According to a Northern California citizens’ group called United Neighbors, “non-wage capital, particularly institutional and private equity, is entering the single-family home market in unprecedented quantities.”
This is a key reason why, according to the group, “housing costs in California have inflated at such a rate that housing costs have completely decoupled from their historic wage-based income base.”
This, they say, is the root cause of the affordability crisis. It’s bolstered by the fact that institutional investors, including pension funds like CalSTERS (California’s state teachers’ retirement system) and CalPERS (California’s public employee retirement system) are keeping a lot of buys going. vacancies pending an increase in land values.

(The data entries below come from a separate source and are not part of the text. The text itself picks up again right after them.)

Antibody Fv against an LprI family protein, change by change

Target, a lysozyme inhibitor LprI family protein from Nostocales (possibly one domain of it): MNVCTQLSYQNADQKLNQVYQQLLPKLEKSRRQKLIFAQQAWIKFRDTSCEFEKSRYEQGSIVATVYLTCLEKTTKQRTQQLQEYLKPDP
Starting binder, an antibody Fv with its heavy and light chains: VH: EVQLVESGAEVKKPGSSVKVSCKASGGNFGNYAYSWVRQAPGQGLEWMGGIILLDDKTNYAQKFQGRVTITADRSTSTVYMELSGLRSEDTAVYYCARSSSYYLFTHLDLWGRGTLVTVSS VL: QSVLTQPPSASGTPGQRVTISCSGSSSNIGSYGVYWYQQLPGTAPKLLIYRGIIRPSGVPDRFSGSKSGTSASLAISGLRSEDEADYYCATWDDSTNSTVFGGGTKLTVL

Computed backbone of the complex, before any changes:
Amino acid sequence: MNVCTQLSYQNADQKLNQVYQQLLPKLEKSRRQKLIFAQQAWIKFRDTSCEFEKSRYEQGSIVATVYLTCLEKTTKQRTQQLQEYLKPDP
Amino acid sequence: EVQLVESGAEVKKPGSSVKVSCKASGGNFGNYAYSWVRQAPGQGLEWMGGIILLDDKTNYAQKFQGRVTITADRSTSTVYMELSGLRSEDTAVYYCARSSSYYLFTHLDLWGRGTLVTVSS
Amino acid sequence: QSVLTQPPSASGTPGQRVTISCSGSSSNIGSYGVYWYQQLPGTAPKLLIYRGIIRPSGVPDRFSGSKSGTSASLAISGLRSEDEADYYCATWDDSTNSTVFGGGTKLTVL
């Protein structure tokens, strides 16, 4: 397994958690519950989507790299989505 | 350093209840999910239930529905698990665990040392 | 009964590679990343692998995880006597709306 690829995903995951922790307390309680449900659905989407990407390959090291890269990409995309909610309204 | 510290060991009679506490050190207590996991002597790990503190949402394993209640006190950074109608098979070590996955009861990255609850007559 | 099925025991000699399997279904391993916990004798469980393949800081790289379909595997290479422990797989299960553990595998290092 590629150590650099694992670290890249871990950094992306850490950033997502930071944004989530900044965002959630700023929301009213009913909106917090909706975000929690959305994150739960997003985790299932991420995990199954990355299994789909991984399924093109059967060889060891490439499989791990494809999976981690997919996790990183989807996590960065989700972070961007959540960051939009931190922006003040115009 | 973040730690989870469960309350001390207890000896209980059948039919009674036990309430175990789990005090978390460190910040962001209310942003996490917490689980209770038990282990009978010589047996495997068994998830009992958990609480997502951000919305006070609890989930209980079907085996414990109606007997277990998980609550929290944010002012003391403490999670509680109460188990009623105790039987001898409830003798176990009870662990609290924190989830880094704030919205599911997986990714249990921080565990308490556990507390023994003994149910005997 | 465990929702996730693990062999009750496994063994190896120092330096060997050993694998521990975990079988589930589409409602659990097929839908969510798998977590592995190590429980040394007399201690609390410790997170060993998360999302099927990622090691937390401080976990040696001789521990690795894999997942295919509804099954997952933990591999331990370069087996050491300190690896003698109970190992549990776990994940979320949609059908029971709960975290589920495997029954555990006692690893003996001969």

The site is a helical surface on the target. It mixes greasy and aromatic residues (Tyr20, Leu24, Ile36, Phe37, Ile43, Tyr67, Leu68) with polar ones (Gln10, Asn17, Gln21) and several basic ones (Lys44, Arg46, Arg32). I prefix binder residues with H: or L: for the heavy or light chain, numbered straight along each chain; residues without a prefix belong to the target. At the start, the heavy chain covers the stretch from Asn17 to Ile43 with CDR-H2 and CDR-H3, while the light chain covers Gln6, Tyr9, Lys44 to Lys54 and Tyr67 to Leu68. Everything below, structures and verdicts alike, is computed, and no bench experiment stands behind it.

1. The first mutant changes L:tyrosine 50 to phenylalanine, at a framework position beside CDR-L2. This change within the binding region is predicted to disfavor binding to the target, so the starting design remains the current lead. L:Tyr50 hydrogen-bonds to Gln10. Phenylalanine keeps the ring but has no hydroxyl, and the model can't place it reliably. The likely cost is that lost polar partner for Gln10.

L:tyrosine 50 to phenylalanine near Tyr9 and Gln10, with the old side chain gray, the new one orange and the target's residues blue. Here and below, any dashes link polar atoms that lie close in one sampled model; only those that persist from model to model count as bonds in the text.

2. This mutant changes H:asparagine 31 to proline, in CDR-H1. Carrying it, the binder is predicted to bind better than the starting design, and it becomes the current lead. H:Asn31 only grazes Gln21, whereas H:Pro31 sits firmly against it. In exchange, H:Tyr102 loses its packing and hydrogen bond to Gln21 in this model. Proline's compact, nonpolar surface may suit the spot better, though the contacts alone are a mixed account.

This frees them from dealing with tenants and evictions when they decide to sell or tear down existing homes and turn them into multi-unit buildings.

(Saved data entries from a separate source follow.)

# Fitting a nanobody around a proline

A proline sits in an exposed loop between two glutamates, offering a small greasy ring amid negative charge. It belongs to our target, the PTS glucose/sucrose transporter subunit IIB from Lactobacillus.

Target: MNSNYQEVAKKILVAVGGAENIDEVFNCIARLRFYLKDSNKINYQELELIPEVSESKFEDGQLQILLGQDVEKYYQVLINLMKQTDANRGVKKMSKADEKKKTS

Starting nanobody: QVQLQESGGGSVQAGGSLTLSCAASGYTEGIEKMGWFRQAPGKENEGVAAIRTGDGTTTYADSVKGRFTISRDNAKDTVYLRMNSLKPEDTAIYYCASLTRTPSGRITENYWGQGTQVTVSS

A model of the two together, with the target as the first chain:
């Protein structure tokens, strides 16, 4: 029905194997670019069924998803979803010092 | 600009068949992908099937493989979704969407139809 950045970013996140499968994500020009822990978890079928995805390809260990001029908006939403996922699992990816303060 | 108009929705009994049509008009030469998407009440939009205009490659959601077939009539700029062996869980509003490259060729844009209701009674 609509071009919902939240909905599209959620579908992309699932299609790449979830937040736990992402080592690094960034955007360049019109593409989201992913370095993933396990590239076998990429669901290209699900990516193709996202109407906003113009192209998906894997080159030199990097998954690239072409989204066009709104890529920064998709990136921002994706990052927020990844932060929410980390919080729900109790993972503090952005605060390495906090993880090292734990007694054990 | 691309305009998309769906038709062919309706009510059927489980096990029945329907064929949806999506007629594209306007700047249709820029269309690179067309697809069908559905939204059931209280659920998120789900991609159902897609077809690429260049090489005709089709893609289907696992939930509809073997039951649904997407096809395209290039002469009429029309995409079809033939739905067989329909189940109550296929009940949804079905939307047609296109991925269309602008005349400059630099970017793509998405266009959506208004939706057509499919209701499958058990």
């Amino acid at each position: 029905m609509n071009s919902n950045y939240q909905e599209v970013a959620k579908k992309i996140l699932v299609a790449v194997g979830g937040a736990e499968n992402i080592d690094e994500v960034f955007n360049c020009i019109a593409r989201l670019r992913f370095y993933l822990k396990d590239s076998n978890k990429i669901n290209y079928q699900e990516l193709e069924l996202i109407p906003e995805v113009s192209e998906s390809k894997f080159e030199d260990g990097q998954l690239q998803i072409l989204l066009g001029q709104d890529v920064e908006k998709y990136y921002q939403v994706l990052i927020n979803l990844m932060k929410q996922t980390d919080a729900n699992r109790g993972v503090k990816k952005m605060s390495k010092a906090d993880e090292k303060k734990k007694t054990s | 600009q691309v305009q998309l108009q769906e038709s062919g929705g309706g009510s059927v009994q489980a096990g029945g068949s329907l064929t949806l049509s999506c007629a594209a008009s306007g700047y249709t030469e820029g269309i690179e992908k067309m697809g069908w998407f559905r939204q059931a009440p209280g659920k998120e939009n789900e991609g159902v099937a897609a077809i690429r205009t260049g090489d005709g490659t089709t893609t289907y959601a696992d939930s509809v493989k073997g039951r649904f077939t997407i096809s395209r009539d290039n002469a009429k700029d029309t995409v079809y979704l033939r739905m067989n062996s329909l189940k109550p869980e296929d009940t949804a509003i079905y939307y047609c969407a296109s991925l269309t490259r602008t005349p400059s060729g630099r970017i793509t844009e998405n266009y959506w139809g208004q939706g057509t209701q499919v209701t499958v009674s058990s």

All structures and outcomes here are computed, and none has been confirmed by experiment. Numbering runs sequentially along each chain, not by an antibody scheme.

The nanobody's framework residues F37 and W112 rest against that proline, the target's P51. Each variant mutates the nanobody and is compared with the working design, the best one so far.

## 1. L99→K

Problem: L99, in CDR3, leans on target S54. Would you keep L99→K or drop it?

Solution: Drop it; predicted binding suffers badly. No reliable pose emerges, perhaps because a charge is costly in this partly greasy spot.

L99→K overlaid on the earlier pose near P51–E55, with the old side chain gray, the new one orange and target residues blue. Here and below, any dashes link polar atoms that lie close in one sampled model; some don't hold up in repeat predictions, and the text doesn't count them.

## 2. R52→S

United Neighbors says institutional buyers, including Wall Street investment banks, spent a record $77 billion on California single-family homes in the last six months of 2021.
This makes them the ultimate flippers, people or companies who buy homes to hold for a while before reselling them at a big profit.

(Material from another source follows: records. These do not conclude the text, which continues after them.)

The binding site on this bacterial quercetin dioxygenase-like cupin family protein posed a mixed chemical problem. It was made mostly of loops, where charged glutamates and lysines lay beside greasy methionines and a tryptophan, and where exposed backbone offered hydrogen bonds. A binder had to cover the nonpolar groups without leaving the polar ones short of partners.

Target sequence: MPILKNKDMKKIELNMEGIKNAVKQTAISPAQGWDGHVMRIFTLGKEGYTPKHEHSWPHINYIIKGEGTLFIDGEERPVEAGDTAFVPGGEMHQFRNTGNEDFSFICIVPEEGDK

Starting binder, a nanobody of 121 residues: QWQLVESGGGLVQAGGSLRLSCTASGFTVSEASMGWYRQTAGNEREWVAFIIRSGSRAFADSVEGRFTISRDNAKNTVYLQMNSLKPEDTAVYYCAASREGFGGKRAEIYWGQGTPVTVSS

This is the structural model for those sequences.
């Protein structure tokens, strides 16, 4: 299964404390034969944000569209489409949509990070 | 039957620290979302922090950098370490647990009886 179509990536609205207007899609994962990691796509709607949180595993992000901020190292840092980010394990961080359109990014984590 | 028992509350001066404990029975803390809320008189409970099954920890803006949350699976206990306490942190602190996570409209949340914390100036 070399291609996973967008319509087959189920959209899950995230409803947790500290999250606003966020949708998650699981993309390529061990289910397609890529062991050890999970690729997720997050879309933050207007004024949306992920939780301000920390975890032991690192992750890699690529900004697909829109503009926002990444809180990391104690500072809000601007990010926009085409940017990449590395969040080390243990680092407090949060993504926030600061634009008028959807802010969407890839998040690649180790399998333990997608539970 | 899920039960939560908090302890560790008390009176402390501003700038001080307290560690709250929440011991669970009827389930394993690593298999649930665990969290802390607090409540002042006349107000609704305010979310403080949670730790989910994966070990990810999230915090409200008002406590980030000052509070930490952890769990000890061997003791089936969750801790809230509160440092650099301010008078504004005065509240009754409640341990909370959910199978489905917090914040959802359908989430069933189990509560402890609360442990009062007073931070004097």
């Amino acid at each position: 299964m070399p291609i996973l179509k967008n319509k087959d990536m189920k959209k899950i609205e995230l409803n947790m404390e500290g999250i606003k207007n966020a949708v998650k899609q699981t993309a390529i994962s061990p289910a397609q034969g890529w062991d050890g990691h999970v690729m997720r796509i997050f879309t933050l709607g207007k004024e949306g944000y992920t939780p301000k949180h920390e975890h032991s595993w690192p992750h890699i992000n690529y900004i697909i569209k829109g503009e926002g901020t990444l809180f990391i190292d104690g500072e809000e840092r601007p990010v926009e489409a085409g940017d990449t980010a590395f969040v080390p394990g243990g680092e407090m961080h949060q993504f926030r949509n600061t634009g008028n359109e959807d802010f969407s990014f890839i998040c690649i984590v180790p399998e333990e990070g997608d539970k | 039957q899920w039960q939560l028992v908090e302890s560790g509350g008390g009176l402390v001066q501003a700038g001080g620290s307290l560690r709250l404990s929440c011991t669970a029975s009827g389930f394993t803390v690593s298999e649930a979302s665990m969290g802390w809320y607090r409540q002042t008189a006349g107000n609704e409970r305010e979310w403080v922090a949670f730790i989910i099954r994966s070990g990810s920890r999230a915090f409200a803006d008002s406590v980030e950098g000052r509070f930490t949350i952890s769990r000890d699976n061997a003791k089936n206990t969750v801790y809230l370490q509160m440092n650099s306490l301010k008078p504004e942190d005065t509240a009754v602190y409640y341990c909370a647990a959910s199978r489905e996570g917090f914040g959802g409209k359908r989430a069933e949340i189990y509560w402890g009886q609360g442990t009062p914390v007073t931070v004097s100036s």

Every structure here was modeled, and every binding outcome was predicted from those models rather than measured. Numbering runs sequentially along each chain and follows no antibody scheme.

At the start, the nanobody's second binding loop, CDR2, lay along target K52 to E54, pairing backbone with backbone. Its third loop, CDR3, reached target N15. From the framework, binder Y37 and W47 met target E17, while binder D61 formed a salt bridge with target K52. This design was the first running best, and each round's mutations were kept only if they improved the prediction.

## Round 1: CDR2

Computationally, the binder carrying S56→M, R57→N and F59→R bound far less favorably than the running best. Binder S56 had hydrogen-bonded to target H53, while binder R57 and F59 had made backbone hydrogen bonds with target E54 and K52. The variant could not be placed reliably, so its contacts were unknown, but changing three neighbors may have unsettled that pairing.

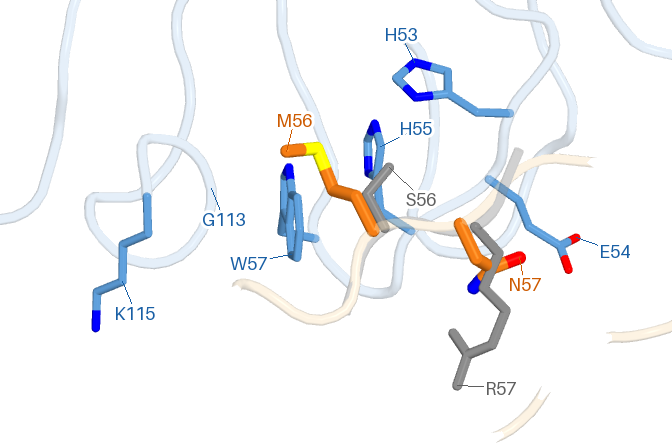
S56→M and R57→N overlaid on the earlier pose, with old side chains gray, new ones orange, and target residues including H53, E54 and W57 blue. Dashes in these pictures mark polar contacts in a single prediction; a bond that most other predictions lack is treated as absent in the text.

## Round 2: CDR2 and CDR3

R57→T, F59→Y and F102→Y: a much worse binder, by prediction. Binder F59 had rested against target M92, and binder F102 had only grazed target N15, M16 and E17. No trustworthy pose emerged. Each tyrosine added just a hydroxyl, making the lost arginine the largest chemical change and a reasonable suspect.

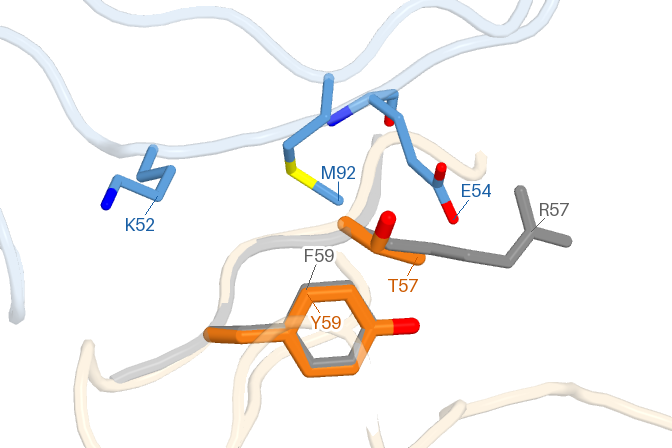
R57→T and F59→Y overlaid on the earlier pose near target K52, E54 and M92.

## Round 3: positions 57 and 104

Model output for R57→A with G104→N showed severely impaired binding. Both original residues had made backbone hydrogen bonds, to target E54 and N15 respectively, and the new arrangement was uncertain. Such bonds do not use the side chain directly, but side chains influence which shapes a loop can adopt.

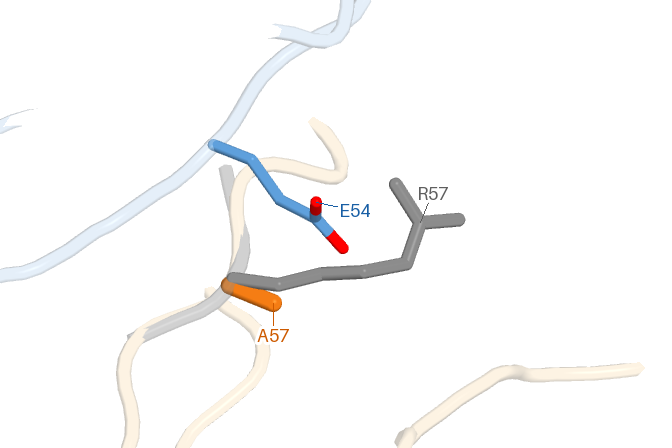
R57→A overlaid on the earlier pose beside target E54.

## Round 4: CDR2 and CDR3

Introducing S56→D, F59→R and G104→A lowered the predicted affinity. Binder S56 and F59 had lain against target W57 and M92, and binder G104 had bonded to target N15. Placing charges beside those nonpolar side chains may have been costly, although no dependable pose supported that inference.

This is creating high vacancy rates in some places at a time when California is expected to experience a housing shortage. The real shortage is in affordable housing, as 73% of homes licensed in 2020, for a single recent year, were only affordable to households with incomes well over $100,000.
All of this has also led to an increase in the vacancy rate for homes built since 1970, more than 50 years ago. Statewide, the vacancy rate for these “newer” units was 12.4% as of late spring. In Los Angeles County, it was 16.3%, while San Francisco had an overall vacancy rate of 8.7% and more than 40,000 vacant units.
All of this suggests that none of the controversial housing bills eagerly passed by the Legislature in recent years can be effective, including last year’s Senate Bills 9 and 10, which essentially removed R-1 single-family zoning statewide and allowed subdivision of nearly all lots within these zones.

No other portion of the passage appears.